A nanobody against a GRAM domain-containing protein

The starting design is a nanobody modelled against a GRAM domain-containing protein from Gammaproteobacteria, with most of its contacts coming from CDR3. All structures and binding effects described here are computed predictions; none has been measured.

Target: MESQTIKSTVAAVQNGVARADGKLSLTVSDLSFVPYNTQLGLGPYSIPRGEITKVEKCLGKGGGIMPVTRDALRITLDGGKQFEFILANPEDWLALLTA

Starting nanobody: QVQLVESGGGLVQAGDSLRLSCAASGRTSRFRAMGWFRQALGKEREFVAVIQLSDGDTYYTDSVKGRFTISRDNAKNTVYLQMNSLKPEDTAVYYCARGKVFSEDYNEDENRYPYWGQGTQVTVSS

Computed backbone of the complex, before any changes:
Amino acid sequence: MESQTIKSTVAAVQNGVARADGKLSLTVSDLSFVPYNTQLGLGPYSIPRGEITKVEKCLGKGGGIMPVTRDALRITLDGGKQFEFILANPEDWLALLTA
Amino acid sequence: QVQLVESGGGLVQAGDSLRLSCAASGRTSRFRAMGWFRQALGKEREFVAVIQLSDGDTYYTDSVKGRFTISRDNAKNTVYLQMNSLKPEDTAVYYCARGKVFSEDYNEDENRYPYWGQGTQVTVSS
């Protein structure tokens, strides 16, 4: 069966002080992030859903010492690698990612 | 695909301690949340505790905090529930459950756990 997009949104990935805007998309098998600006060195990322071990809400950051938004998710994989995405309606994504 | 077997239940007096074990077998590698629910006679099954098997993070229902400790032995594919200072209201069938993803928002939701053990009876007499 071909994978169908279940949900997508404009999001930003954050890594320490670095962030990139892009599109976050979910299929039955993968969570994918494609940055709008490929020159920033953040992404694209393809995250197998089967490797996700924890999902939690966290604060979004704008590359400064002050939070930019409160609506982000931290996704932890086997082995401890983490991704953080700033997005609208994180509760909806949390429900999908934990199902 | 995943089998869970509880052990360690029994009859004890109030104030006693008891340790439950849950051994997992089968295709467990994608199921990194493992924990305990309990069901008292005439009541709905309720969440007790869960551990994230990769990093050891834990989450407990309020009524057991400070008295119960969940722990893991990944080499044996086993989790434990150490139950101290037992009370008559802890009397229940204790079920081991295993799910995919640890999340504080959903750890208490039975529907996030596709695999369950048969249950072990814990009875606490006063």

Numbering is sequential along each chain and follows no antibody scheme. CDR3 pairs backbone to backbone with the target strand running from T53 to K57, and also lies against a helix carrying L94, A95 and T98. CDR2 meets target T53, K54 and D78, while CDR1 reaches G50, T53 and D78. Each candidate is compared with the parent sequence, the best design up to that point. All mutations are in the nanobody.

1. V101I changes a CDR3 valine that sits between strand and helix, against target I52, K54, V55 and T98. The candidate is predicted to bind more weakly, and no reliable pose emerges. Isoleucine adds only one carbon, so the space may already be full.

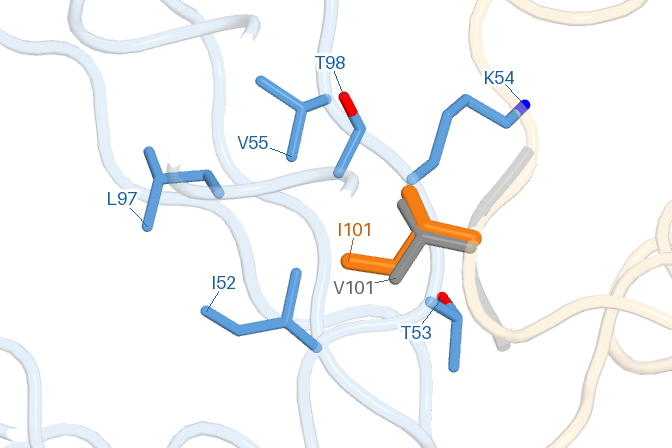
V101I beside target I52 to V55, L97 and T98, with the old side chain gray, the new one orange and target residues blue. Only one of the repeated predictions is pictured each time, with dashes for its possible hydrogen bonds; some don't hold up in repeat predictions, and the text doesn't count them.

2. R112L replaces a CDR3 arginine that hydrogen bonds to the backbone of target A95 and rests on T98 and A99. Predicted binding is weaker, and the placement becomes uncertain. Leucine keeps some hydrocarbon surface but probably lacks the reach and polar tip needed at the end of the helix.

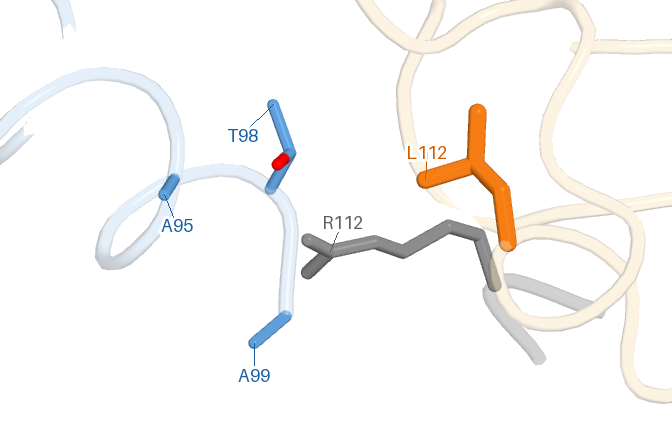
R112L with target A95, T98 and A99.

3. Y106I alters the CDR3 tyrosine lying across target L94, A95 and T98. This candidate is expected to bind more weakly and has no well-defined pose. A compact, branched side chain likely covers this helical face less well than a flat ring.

▬▬▬▬▬▬▬▬▬▬

-- WHAT THE TASK ASKS --
Out of the records, collect only those lines that contain the string "weakly".

-- RESULT --
1. V101I changes a CDR3 valine that sits between strand and helix, against target I52, K54, V55 and T98. The candidate is predicted to bind more weakly, and no reliable pose emerges. Isoleucine adds only one carbon, so the space may already be full.
3. Y106I alters the CDR3 tyrosine lying across target L94, A95 and T98. This candidate is expected to bind more weakly and has no well-defined pose. A compact, branched side chain likely covers this helical face less well than a flat ring.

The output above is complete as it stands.